As Principal Investigator of the studies that supported the approval of Winrevair (sotatercept) in 2024 as the first new PAH therapy in many years, how do you view the current evolution of PAH treatment?

- We have seen major progress in PAH over the last decades, with several approved treatment pathways and increasingly effective combination therapies. The approval of sotatercept marked an important step because it introduced the first PAH therapy specifically designed to target signaling pathways implicated in pulmonary vascular remodeling and disease progression. At the same time, many patients still face substantial morbidity, mortality and quality of life loss, highlighting the continued need for new therapeutic approaches.
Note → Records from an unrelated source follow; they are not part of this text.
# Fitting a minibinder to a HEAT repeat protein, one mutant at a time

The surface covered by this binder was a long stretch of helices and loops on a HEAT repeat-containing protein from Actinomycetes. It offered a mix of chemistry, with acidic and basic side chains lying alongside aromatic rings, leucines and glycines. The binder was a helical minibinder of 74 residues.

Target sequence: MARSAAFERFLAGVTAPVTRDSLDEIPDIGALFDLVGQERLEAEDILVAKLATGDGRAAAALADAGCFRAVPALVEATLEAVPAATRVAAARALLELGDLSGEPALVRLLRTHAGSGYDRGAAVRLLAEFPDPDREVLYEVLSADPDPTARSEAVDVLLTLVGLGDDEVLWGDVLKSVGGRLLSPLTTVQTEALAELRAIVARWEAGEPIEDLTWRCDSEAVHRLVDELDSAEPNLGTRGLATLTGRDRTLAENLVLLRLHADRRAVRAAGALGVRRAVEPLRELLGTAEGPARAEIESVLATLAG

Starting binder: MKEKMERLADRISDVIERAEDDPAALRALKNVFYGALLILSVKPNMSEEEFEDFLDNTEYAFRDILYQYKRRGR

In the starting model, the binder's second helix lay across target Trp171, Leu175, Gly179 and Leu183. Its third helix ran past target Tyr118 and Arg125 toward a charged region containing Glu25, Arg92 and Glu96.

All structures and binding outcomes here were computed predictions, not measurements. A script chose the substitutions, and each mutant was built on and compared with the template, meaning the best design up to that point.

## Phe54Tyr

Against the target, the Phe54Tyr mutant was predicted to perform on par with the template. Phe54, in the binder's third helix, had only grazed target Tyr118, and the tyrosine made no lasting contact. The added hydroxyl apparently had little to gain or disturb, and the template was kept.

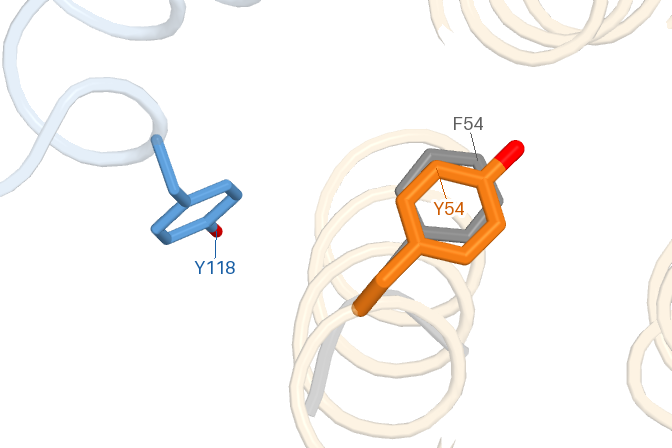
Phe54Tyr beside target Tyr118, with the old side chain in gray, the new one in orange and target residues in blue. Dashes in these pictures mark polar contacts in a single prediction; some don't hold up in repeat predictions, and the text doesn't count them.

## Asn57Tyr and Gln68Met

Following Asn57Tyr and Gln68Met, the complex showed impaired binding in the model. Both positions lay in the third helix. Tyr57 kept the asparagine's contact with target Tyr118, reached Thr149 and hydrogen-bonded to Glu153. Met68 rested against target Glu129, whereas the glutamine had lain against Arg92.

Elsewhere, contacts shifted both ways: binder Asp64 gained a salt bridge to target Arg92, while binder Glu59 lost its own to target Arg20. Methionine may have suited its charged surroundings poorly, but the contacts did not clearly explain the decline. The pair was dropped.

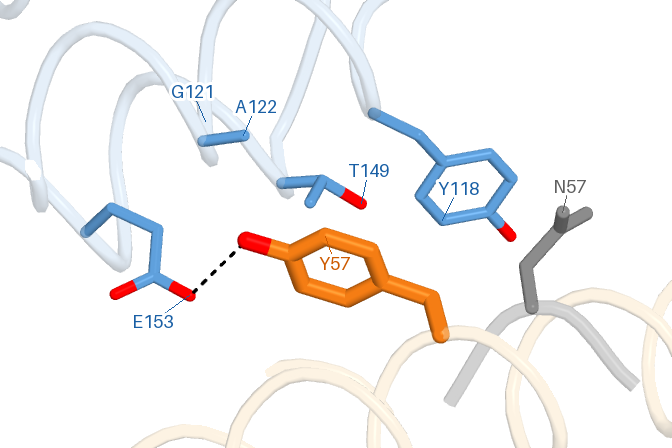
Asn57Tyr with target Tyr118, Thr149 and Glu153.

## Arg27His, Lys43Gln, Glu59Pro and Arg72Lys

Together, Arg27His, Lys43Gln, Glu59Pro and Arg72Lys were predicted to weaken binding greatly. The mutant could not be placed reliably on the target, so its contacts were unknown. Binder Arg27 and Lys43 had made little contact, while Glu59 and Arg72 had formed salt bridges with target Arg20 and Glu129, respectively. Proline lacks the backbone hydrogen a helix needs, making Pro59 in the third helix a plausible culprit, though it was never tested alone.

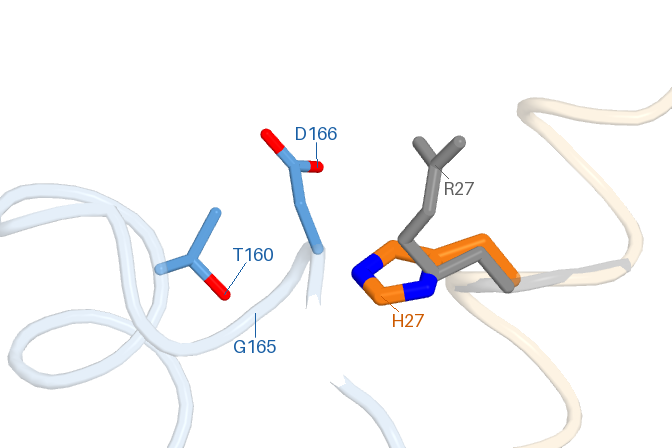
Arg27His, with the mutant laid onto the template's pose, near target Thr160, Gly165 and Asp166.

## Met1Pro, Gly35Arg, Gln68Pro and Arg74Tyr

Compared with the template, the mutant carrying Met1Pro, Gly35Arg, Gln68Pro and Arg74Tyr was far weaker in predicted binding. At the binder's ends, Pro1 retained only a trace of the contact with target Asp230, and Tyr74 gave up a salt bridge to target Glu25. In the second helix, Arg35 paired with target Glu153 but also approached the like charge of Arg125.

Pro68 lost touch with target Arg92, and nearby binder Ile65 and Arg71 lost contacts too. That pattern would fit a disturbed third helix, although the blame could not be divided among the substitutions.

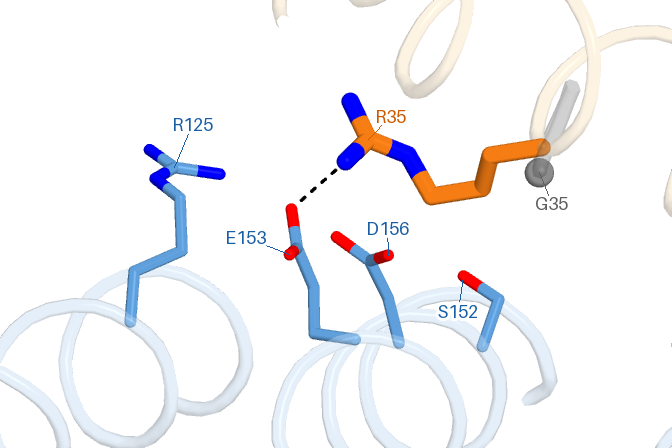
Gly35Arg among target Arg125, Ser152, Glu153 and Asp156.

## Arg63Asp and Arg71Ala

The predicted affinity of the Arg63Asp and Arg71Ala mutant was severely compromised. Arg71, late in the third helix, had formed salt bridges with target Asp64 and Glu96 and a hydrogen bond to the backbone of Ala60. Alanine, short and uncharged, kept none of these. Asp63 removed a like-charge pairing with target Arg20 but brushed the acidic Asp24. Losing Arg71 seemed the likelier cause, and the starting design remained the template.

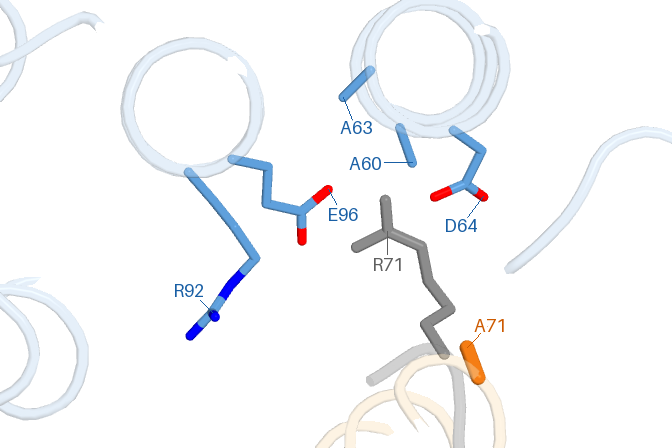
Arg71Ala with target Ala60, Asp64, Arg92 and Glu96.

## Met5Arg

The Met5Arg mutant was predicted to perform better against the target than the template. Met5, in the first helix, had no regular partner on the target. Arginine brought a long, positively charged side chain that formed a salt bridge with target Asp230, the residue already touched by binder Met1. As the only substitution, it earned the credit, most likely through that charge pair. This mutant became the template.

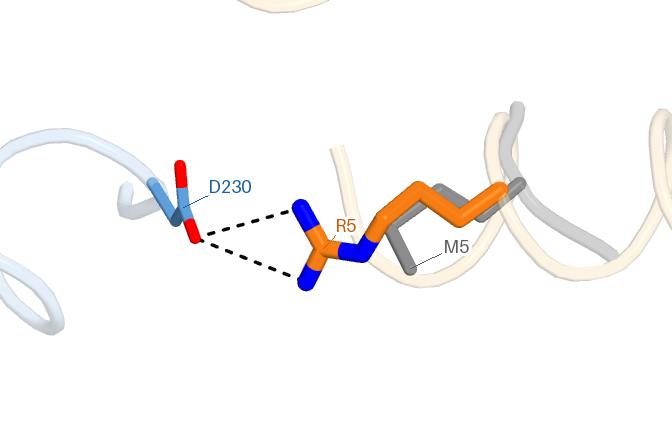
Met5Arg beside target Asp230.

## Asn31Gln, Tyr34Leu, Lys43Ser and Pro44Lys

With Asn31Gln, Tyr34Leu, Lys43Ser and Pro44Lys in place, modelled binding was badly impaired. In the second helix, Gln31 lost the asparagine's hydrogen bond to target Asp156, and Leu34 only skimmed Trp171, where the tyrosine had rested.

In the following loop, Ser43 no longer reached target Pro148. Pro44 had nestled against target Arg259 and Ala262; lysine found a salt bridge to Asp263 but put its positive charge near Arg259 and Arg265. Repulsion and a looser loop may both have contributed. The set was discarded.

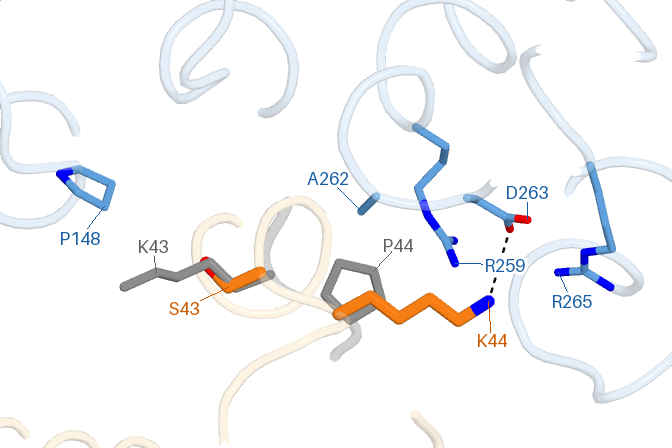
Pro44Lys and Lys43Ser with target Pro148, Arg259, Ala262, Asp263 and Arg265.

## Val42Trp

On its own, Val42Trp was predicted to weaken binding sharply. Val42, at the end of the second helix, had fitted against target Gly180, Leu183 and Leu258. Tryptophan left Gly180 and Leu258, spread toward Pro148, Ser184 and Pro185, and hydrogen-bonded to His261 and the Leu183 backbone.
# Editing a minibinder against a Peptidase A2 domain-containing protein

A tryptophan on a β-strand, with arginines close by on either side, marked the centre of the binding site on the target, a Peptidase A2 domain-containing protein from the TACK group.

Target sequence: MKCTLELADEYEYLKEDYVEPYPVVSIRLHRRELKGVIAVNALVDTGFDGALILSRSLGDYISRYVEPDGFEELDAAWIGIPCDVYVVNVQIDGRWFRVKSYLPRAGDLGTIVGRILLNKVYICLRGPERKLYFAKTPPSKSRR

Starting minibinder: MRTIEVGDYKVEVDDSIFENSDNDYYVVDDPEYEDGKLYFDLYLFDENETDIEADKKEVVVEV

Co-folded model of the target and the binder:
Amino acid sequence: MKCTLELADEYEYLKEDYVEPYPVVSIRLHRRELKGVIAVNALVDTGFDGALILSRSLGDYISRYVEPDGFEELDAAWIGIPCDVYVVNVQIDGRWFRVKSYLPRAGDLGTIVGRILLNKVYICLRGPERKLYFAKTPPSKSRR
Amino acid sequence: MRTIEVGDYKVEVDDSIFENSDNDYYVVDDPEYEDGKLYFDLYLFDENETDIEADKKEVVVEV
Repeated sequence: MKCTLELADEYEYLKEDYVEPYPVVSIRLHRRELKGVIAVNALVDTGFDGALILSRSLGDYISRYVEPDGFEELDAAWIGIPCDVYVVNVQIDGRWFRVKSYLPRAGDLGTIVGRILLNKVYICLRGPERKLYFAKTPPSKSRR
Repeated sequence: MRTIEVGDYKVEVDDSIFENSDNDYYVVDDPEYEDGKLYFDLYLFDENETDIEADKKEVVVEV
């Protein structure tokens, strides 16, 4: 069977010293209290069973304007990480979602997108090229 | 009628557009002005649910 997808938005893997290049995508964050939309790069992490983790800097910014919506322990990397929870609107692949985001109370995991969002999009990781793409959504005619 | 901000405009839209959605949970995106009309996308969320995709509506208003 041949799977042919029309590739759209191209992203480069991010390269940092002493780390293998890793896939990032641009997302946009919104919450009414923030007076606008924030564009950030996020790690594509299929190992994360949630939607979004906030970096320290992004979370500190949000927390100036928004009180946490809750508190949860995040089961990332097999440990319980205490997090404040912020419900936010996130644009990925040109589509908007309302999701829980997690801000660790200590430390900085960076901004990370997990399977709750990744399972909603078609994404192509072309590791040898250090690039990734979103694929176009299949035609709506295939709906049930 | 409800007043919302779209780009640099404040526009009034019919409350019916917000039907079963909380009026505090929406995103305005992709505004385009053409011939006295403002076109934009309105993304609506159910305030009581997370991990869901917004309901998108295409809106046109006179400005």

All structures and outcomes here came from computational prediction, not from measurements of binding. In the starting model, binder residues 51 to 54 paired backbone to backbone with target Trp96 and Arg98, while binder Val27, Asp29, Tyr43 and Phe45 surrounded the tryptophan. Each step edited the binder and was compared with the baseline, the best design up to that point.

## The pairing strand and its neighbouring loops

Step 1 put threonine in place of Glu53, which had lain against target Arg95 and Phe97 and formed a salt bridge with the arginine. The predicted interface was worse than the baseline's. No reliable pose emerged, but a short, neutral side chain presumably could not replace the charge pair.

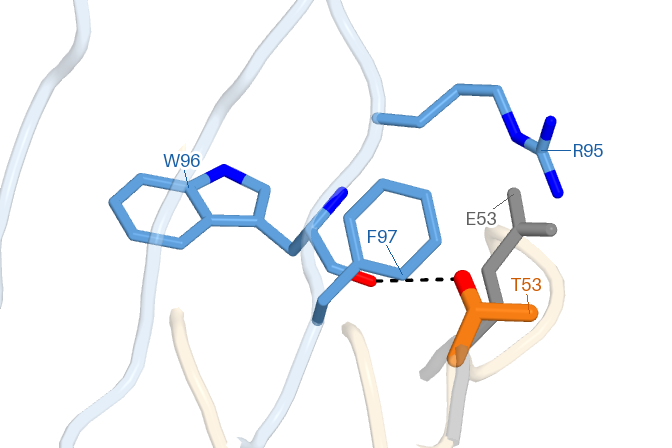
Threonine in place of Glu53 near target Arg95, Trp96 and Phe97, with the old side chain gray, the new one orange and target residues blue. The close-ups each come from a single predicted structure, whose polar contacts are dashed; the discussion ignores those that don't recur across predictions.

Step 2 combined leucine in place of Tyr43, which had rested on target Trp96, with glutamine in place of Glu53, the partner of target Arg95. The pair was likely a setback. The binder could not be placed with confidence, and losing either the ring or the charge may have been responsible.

The future of PAH treatment is increasingly focused on reverse pulmonary vascular remodeling resulting in disease modification rather than only symptom control.

Which factors are most critical when designing clinical studies in PAH? What are the key considerations in designing a Phase IIb study in PAH?

- Clinical studies in PAH require rigorous patient selection, robust risk assessment, and meaningful endpoints reflecting both symptoms and disease progression. In addition to functional status, it is important to evaluate measures related to right heart function, clinical worsening, and hospitalization risk. For a Phase IIb study, safety, tolerability, dose optimization, and early signals of disease modification are all key considerations. Studies should also be conducted in expert PAH centers with extensive clinical experience, which is how the Phase IIb trial of CS1 is designed.

How do you view the therapeutic approach behind CS1?

- CS1 is particularly interesting because it aims to target the underlying mechanisms driving PAH progression rather than only providing symptomatic relief. Through epigenetic modulation and HDAC inhibition, it has the potential to influence pulmonary vascular remodeling, fibrosis, inflammation, and thrombosis simultaneously. This multifaceted approach is important in a complex disease like PAH where several biological pathways are involved. If successful, CS1 will establish a completely new treatment pillar in the treatment of PAH. The broad biological effects observed with CS1 make it an interesting and potentially important therapeutic approach in PAH.

Looking ahead, what do you believe will define the next generation of PAH therapies?

- The next generation of PAH therapies will likely focus increasingly on disease modification and targeting the biological mechanisms driving pulmonary vascular remodeling and right heart dysfunction. We are also moving toward more individualized treatment strategies and earlier intervention in the disease course. Continued innovation and well-designed clinical studies will be essential to improving and extending the lives of patients.

This interview was previously published in Cereno Scientific’s Annual Report 2025.